Transcribe, word for word and without additions, each line below from the one containing "acid at each" through the one containing "Both the structures", both ends included.

→ DATA:

◇ ◇ ◇

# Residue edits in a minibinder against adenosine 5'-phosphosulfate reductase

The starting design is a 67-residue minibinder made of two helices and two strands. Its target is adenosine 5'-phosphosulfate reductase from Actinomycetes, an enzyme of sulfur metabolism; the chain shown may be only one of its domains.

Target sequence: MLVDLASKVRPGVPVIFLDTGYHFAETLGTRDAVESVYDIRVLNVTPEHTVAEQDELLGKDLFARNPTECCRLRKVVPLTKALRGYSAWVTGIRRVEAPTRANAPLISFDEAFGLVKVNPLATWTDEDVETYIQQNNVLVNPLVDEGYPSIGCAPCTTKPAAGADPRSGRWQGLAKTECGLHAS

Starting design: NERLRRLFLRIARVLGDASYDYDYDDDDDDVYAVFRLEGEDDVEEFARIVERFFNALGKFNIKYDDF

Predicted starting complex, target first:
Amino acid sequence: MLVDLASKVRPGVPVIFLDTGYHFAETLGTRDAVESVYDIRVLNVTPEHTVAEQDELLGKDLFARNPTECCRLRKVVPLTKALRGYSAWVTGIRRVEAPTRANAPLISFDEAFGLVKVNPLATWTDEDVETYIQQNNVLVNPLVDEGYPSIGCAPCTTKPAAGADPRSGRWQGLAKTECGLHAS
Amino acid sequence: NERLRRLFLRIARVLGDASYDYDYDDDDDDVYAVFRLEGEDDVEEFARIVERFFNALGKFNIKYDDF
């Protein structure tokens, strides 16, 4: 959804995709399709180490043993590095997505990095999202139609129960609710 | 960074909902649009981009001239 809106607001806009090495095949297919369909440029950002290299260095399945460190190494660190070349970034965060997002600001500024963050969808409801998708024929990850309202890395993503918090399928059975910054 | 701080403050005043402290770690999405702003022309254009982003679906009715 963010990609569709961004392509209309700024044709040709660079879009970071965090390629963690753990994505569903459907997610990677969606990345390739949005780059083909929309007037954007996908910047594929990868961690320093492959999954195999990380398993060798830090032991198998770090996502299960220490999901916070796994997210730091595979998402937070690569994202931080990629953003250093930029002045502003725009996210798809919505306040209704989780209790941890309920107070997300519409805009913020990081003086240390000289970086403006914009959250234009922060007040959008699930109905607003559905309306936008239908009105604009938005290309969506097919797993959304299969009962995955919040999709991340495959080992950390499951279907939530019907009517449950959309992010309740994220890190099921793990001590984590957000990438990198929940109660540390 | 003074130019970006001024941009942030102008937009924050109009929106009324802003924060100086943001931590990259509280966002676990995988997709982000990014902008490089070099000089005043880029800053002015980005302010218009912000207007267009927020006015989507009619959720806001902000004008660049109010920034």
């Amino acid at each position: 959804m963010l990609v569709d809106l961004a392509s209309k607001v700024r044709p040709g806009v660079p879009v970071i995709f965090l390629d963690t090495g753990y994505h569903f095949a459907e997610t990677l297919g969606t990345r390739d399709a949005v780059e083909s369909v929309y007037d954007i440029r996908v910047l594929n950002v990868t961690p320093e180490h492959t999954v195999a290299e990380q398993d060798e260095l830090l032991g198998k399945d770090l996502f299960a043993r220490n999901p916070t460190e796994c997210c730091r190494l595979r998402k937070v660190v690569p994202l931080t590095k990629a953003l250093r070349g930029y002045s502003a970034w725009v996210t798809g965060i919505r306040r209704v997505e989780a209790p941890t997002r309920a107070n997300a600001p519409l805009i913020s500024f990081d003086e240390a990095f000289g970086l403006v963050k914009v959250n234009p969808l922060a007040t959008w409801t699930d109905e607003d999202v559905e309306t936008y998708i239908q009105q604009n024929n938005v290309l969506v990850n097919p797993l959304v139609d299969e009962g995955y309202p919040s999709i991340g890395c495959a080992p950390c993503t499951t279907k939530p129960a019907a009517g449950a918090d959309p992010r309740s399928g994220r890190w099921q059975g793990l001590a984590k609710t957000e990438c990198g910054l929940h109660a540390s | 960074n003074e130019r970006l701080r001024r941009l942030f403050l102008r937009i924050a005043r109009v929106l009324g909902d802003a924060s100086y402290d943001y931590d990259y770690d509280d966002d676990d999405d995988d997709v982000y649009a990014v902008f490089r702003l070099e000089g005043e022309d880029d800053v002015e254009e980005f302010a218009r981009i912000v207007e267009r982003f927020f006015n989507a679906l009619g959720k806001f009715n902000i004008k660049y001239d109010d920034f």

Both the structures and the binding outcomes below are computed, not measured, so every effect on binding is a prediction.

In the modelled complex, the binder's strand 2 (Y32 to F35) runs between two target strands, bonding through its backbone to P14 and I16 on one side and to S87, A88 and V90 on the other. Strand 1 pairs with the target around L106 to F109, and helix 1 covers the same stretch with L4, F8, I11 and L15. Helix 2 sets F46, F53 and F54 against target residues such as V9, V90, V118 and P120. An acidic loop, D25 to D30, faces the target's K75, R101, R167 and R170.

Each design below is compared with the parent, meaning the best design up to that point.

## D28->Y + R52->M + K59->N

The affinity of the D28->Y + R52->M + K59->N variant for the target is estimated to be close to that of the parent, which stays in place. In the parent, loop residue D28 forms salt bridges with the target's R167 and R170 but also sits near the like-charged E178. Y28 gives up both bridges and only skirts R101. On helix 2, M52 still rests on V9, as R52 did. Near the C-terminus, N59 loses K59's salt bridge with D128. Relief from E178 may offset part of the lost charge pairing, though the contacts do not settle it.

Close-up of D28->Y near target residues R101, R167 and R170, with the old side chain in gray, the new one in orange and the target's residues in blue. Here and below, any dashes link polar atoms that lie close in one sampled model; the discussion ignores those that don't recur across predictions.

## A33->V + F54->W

◇ ◇ ◇

→ WRITTEN ANSWER:
């Amino acid at each position: 959804m963010l990609v569709d809106l961004a392509s209309k607001v700024r044709p040709g806009v660079p879009v970071i995709f965090l390629d963690t090495g753990y994505h569903f095949a459907e997610t990677l297919g969606t990345r390739d399709a949005v780059e083909s369909v929309y007037d954007i440029r996908v910047l594929n950002v990868t961690p320093e180490h492959t999954v195999a290299e990380q398993d060798e260095l830090l032991g198998k399945d770090l996502f299960a043993r220490n999901p916070t460190e796994c997210c730091r190494l595979r998402k937070v660190v690569p994202l931080t590095k990629a953003l250093r070349g930029y002045s502003a970034w725009v996210t798809g965060i919505r306040r209704v997505e989780a209790p941890t997002r309920a107070n997300a600001p519409l805009i913020s500024f990081d003086e240390a990095f000289g970086l403006v963050k914009v959250n234009p969808l922060a007040t959008w409801t699930d109905e607003d999202v559905e309306t936008y998708i239908q009105q604009n024929n938005v290309l969506v990850n097919p797993l959304v139609d299969e009962g995955y309202p919040s999709i991340g890395c495959a080992p950390c993503t499951t279907k939530p129960a019907a009517g449950a918090d959309p992010r309740s399928g994220r890190w099921q059975g793990l001590a984590k609710t957000e990438c990198g910054l929940h109660a540390s | 960074n003074e130019r970006l701080r001024r941009l942030f403050l102008r937009i924050a005043r109009v929106l009324g909902d802003a924060s100086y402290d943001y931590d990259y770690d509280d966002d676990d999405d995988d997709v982000y649009a990014v902008f490089r702003l070099e000089g005043e022309d880029d800053v002015e254009e980005f302010a218009r981009i912000v207007e267009r982003f927020f006015n989507a679906l009619g959720k806001f009715n902000i004008k660049y001239d109010d920034f």

Both the structures and the binding outcomes below are computed, not measured, so every effect on binding is a prediction.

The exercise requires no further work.